Il résulte de ce texte que l'indemnisation pour retard dans le paiement d'une obligation de somme d'argent se résout en intérêts moratoires et ne donne lieu à dommages-intérêts distincts de l'intérêt moratoire qu'en cas de mauvaise foi caractérisée du débiteur ayant généré pour le créancier un préjudice distinct de celui résultant de ce retard.
En l’espèce, le Syndicat des copropriétaires de la résidence LE GROS SAULE sis [Adresse 1] a été débouté de sa demande principale d’arriéré de charges et il ne rapporte pas la preuve de son préjudice distinct de l’absence de paiement des charges de copropriété, non démontré, en lien avec la mauvaise foi de Mme [J] [V] et M. [N] [V].
Dès lors, le Syndicat des copropriétaires de la résidence LE GROS SAULE sis [Adresse 1] sera débouté de sa demande de dommages et intérêts.
Sur les autres demandes
Sur l’exécution provisoire
Conformément à l’article 514 du code de procédure civile, le présent jugement est exécutoire de droit par provision et cette exécution provisoire n’est pas incompatible avec la nature de l'affaire.
Sur les dépens
En application de l’article 696 du code de procédure civile, la partie perdante est condamnée aux dépens, à moins que le juge, par décision motivée, n'en mette la totalité ou une fraction à la charge d'une autre partie.
En l’espèce, le Syndicat des copropriétaires de la résidence LE GROS SAULE sis [Adresse 1] a la qualité de partie perdante et sera condamné à supporter les dépens.
Sur la demande sur le fondement de l’article 37 de la loi du 10 juillet 1991
L’article 37 de la loi n°91-647 du 10 juillet 1991 dispose dans son alinéa 1er et 2 :
«
Les auxiliaires de justice rémunérés selon un tarif peuvent renoncer à percevoir la somme correspondant à la part contributive de l'Etat et poursuivre contre la partie condamnée aux dépens et non bénéficiaire de l'aide juridictionnelle le recouvrement des émoluments auxquels ils peuvent prétendre.

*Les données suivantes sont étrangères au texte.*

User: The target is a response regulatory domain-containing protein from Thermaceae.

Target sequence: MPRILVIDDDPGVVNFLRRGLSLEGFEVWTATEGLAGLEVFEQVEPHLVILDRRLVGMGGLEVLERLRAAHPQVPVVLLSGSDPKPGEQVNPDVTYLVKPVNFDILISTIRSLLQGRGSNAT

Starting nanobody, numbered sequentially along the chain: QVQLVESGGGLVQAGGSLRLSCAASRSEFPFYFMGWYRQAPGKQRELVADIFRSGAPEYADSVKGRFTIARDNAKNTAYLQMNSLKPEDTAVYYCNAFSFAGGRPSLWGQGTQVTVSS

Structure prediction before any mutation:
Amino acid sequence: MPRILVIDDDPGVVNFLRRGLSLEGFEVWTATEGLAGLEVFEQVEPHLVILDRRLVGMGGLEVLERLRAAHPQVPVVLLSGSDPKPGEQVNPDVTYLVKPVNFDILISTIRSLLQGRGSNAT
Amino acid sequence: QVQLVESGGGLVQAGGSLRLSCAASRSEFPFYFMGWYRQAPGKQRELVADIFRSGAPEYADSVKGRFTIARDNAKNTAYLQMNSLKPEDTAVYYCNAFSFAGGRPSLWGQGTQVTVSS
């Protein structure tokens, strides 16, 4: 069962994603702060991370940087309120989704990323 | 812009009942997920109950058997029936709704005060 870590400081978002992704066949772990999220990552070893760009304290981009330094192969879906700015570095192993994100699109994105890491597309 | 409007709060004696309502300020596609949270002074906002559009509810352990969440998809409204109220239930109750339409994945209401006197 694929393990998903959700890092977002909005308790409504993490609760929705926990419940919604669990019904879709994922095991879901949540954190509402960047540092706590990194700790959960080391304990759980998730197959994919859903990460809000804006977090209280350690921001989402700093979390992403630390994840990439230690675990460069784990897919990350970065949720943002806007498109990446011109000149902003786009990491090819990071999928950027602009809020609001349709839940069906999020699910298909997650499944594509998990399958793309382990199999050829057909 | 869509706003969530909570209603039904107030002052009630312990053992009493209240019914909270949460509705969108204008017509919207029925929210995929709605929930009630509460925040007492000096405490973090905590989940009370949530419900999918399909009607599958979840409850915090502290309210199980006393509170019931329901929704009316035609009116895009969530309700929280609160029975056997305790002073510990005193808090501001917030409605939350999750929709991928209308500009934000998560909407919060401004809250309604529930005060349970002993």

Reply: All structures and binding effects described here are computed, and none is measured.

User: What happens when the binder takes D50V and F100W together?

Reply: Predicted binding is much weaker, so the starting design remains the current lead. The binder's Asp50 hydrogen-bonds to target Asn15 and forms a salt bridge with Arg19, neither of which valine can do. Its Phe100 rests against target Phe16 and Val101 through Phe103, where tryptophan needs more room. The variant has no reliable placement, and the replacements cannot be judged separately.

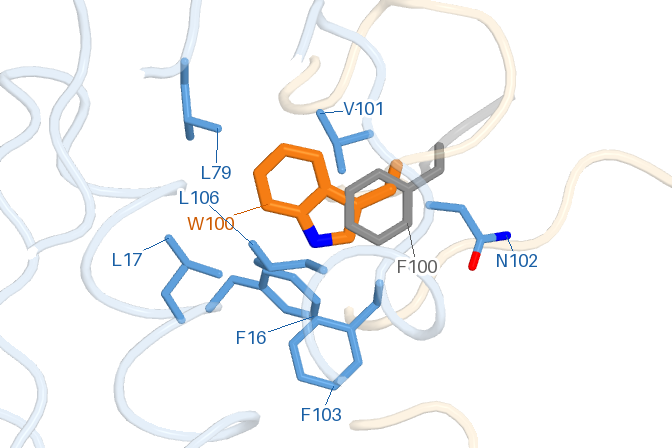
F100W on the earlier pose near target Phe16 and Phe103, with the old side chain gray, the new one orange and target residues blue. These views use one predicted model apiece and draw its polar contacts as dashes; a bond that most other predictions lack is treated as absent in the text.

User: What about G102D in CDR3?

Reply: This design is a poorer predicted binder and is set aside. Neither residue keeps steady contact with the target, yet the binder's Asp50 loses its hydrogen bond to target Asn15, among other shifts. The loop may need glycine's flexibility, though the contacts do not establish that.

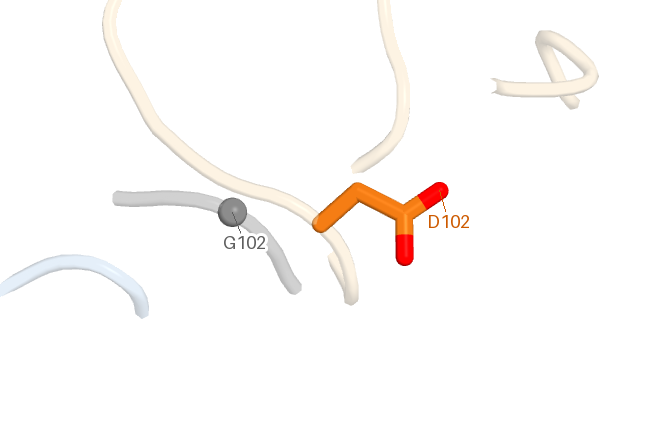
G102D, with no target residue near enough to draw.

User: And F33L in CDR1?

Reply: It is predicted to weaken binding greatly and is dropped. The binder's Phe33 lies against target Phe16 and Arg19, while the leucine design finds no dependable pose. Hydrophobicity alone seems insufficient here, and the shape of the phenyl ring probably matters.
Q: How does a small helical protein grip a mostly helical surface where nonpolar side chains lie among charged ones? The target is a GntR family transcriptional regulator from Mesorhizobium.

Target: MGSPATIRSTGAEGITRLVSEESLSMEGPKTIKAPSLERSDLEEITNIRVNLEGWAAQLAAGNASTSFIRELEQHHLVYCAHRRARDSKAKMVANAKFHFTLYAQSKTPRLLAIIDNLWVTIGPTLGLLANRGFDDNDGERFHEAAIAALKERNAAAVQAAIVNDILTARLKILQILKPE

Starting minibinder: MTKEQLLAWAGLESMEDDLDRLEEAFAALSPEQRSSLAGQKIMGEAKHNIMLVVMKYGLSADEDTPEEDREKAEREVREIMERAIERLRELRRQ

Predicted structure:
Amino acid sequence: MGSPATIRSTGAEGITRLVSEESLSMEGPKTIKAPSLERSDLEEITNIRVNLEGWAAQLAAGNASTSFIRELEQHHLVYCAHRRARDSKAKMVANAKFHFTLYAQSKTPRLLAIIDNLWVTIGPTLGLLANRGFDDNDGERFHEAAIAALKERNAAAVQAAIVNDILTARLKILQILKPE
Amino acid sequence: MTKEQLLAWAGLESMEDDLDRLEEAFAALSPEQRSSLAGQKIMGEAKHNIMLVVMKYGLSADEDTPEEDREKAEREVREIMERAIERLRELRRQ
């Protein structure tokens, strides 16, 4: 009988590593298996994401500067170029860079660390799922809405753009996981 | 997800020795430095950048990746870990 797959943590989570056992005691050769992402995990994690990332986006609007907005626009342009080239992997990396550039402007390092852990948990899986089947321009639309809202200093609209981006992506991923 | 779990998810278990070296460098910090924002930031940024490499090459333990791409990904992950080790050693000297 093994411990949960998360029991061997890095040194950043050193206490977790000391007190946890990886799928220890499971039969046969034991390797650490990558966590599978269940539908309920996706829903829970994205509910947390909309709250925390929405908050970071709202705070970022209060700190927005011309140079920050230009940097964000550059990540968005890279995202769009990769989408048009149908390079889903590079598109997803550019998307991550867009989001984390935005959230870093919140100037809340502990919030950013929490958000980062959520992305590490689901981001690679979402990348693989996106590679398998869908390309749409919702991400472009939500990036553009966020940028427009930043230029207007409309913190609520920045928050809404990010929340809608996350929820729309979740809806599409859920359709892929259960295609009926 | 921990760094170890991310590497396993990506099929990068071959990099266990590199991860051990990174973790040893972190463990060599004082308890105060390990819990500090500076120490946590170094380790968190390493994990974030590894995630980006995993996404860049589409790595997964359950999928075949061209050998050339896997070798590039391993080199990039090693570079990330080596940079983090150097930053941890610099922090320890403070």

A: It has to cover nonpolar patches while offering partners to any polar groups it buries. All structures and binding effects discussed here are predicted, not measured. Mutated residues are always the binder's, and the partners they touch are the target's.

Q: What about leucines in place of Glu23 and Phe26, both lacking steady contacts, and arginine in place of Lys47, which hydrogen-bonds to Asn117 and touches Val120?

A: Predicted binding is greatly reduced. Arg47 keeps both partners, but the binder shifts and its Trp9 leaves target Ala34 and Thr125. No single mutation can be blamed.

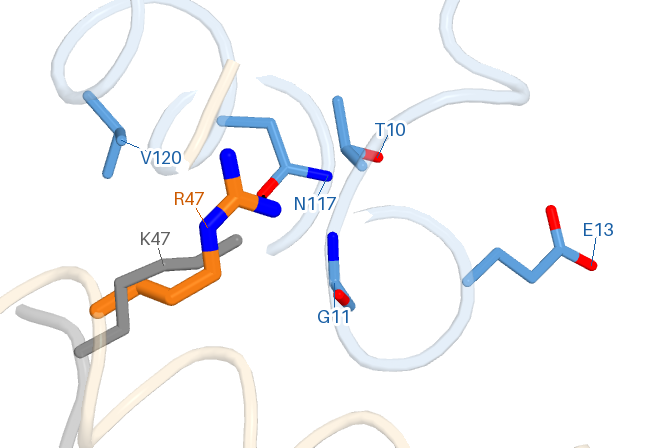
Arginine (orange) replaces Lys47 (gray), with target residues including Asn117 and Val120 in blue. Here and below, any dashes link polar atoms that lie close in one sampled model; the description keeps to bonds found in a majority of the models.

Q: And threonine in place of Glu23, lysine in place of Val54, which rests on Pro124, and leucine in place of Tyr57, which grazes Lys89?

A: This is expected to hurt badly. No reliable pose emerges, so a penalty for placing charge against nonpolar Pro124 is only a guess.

Dans toutes les instances, le juge condamne la partie tenue aux dépens, ou qui perd son procès, et non bénéficiaire de l'aide juridictionnelle, à payer à l'avocat pouvant être rétribué, totalement ou partiellement, au titre de l'aide juridictionnelle, une somme qu'il détermine et qui ne saurait être inférieure à la part contributive de l'Etat majorée de 50 %, au titre des honoraires et frais non compris dans les dépens que le bénéficiaire de l'aide aurait exposés s'il n'avait pas eu cette aide. Les parties peuvent produire les justificatifs des sommes qu'elles demandent et le juge tient compte de l'équité ou de la situation économique de la partie condamnée. Il peut, même d'office, pour des raisons tirées des mêmes considérations, dire qu'il n'y a pas lieu à cette condamnation ».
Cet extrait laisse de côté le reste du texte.